Внутри Нортона что-то рвалось. Теплое, мягкое, живое – медленно становилось мертвым. Оставалась лишь пустота. Болезненные фейерверки эмоций вдруг утихли, растворились, и внутрь, словно в сосуд, начала наливаться ненависть. Она текла, заполняя его до краев, переливаясь через них и растекаясь вокруг. Казалось, что он готов затопить ею весь мир.

Перед глазами всплыла Марианна – ее лицо, перекошенное слезами, глаза, полные боли, которую он знал слишком хорошо. Они всегда чувствовали друг друга. Почему-то Нортон был уверен, что она плачет и сейчас. Наверное, она сидит в своей комнате, сжав колени, как делала каждый раз, когда начиналась гроза. Плечи Мари подрагивают от беззвучных рыданий, руки судорожно стискивают какую-то мелочь, что напоминало о нем.

Он не мог ее бросить.

«Мари! Она меня ждет!»

Мальчик бросился бежать, слезы хлынули по щекам, с губ сорвался отчаянный крик. Он несся, как загнанный зверь, судорожно перебирая ногами, пытаясь вырваться из этой вязкой, липкой тьмы. Казалось, она хватала его за лодыжки, тянула вниз, словно черный кисель, но Норт не останавливался.

– Отпустите меня! – Завопил он. – Пожалуйста! Я не хочу умирать!

С каждым шагом мир вокруг становился все более зыбким, все более чужим. Ему казалось, что он не продвинулся ни на дюйм, что эта чернота лишь играет с ним, издевается. Грудь сжала тяжесть, и в какой-то момент ноги просто перестали слушаться. Он упал на колени.

Раньше Нортон часто думал о смерти. Ему казалось, что это станет избавлением – финалом всех мук, концом вечного чувства, что он лишний. Представлял, как все станет проще, если его не будет, как все вокруг, возможно, даже почувствуют облегчение. Но когда смерть окутала его своей холодной пеленой, он внезапно понял, что хочет вернуться назад.

– Я умер… – Осознание оглушило его, словно тяжелый удар по голове.
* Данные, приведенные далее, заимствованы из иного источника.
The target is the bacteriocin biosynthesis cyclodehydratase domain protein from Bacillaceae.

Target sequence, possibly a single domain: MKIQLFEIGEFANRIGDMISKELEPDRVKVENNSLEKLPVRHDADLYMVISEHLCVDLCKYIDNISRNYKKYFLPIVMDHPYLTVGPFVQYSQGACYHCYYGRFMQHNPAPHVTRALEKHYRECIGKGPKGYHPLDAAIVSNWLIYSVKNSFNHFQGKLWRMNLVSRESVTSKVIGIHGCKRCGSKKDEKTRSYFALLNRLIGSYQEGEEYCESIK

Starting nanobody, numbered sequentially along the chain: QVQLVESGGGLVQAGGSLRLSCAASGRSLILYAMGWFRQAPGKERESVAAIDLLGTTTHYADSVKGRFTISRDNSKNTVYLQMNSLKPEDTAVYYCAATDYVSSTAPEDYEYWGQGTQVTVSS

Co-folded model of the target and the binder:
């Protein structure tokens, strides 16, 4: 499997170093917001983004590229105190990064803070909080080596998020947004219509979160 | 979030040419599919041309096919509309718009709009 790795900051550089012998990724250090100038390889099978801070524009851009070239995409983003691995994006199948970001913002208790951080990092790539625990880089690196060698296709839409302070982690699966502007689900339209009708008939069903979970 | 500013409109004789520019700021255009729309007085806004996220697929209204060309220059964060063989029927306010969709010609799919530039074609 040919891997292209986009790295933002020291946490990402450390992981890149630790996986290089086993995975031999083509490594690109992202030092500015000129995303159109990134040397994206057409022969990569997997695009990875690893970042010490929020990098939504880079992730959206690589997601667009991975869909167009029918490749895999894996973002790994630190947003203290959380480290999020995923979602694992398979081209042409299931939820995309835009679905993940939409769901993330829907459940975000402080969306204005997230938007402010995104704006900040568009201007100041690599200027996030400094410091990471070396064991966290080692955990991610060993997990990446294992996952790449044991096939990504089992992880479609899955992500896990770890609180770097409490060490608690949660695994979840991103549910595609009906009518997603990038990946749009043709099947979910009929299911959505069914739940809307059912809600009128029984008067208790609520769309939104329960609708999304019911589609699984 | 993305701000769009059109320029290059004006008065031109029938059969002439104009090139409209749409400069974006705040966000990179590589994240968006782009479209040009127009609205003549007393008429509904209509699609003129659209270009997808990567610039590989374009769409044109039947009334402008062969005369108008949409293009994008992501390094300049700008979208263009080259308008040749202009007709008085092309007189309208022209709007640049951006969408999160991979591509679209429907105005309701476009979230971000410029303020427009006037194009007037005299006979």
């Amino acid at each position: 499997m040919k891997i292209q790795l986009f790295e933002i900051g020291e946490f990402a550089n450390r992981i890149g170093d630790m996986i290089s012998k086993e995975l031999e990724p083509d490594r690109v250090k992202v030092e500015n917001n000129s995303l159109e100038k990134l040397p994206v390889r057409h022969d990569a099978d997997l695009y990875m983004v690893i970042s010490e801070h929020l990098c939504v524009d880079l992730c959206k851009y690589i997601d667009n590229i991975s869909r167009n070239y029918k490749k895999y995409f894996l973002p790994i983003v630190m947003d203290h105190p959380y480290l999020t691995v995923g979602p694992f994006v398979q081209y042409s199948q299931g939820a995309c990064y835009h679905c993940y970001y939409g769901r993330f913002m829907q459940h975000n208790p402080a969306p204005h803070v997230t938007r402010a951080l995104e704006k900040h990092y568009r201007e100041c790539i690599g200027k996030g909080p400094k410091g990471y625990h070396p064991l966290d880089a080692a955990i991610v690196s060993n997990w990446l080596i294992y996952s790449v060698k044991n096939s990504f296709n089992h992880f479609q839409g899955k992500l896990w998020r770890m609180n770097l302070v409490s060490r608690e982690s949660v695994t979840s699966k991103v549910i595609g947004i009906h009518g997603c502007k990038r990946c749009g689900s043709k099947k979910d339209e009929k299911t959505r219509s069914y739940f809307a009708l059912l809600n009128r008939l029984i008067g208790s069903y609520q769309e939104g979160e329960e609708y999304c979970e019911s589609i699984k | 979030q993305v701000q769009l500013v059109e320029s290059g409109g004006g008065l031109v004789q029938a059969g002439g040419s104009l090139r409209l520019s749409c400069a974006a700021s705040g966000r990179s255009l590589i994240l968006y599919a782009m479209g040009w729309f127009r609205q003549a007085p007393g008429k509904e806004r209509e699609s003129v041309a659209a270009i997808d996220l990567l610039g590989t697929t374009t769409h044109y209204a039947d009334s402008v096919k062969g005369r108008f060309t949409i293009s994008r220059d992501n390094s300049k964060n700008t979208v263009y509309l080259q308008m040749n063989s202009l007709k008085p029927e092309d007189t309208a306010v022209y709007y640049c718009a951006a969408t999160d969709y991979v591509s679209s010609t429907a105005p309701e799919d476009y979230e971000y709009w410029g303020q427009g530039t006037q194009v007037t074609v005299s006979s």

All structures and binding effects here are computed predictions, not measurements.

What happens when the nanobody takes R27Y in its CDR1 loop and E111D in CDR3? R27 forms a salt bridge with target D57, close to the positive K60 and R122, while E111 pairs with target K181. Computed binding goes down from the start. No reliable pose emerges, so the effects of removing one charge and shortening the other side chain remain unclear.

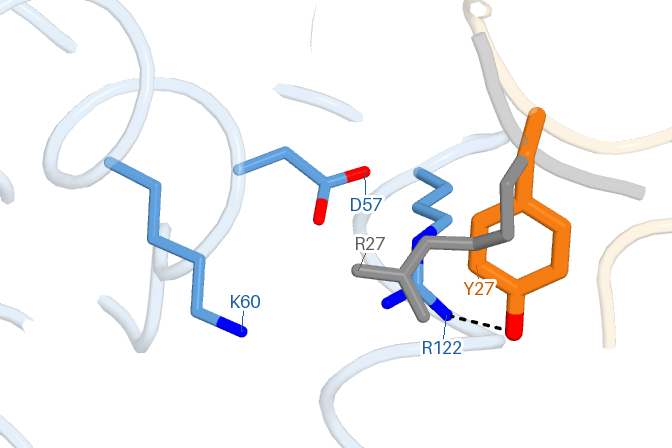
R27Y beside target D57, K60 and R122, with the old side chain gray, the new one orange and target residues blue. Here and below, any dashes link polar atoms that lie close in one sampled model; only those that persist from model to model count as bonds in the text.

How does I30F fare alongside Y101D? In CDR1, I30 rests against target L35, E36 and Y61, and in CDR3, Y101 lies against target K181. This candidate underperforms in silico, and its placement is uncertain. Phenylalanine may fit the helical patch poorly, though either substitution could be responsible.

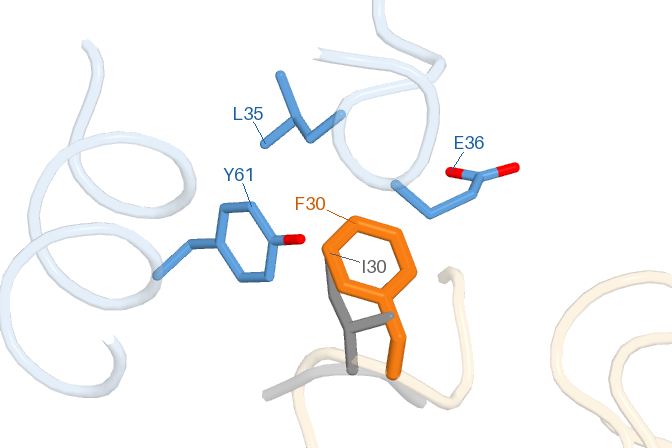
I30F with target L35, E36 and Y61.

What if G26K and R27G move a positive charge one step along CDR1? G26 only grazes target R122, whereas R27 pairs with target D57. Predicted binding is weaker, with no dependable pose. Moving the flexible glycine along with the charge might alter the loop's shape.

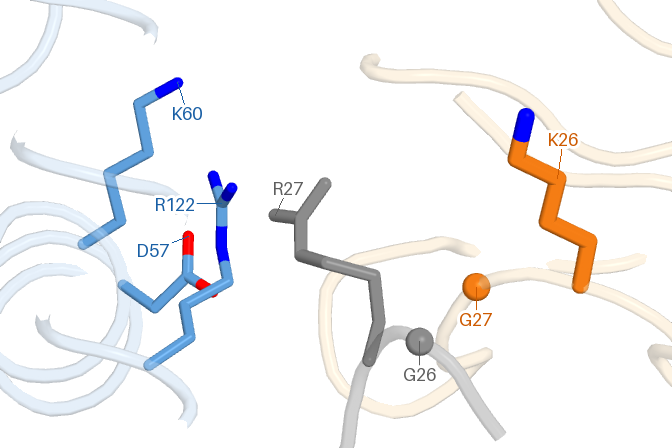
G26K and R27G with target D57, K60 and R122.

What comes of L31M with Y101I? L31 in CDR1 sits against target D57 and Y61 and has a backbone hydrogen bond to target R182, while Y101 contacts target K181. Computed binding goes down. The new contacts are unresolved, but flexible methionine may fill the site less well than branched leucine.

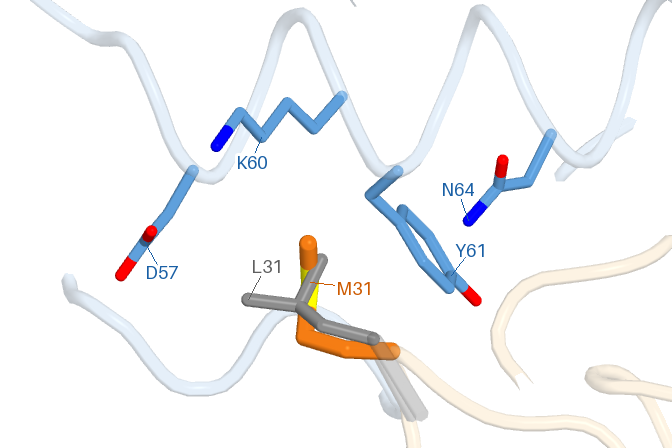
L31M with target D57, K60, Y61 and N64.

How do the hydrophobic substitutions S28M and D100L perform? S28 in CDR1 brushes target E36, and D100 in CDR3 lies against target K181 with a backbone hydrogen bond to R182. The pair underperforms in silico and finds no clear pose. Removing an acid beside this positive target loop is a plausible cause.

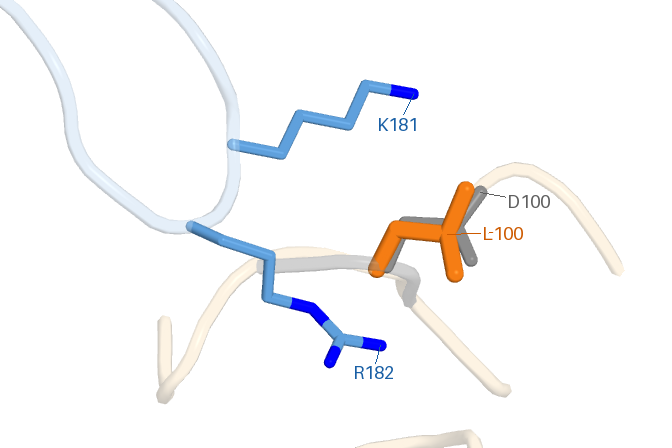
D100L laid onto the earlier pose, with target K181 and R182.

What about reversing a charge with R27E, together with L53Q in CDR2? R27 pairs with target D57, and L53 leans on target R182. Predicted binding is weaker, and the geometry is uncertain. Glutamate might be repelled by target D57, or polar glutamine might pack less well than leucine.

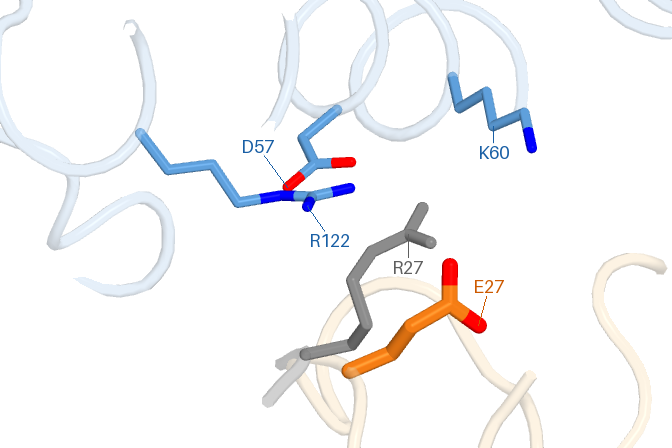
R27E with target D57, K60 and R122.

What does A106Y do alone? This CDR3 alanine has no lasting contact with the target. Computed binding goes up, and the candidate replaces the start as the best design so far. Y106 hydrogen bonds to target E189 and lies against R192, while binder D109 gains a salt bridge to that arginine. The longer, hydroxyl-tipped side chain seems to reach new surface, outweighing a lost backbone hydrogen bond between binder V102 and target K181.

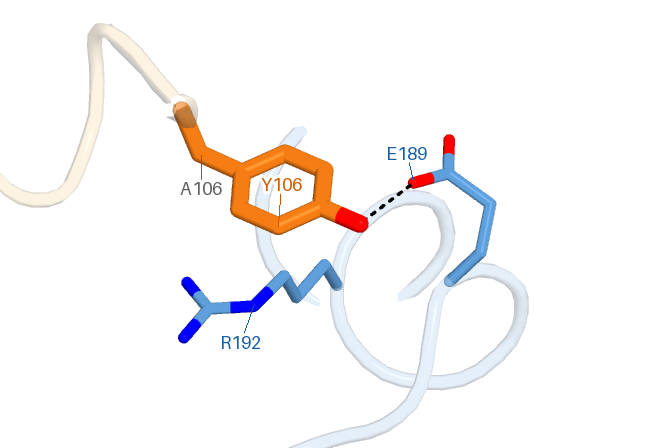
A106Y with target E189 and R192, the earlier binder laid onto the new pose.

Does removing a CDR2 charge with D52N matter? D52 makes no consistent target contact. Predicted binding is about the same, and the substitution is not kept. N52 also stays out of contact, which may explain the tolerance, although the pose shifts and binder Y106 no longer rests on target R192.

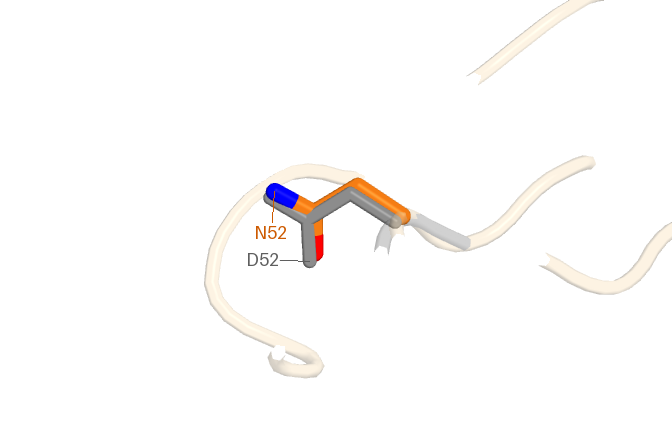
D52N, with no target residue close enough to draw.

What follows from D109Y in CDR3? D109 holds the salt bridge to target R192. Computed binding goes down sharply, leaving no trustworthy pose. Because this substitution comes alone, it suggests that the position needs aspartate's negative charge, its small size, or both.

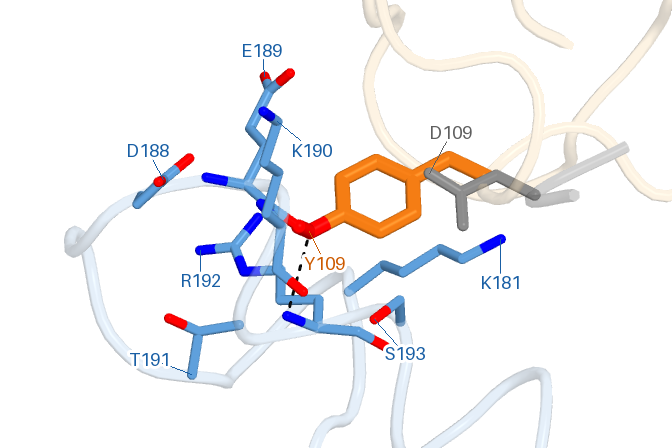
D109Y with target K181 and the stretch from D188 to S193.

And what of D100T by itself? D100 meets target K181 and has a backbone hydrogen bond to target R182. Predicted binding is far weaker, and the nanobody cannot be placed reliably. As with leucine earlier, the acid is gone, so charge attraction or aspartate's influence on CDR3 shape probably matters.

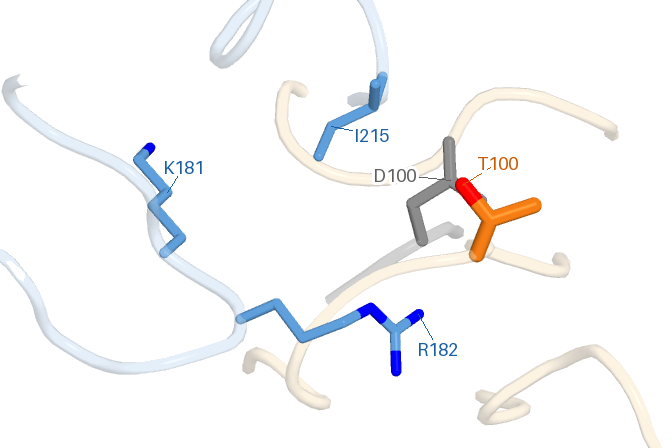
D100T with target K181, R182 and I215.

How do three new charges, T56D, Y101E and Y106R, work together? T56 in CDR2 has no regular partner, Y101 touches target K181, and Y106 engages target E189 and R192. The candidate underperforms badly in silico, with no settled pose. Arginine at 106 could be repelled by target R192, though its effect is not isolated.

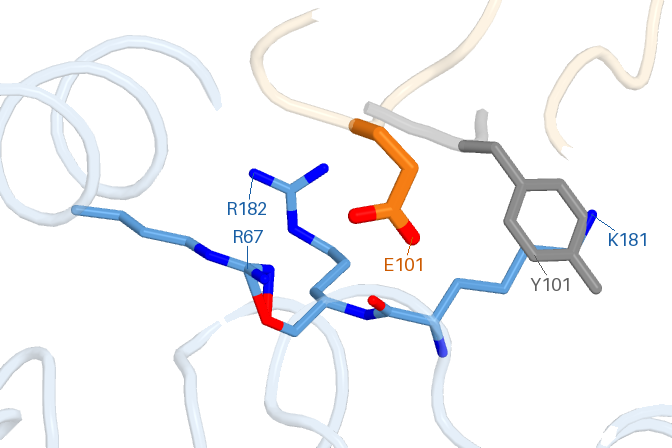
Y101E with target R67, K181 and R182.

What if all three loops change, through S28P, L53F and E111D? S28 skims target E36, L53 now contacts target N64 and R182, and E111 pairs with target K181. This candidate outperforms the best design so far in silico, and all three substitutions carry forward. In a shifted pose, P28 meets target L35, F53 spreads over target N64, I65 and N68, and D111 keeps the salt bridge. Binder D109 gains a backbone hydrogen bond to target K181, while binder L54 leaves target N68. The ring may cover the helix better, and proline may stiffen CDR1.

В ушах зазвенело.

Нортон лег в пустоту, раскинув руки и ноги. Слезы не прекращались, а только усиливались, сжигая его изнутри. Он сожалел о сестре, о том, что так и не обнял ее, не сказал напоследок, как сильно ее любит. Мысленно обнимал свою мать, что не смог сделать при жизни. Печалился, что так и не успел вдоволь поиграть в догонялки с Винсентом. Вспоминал учителя Лоренса, с которым так и не отправился в город, не успев разделить с ним столько важных моментов.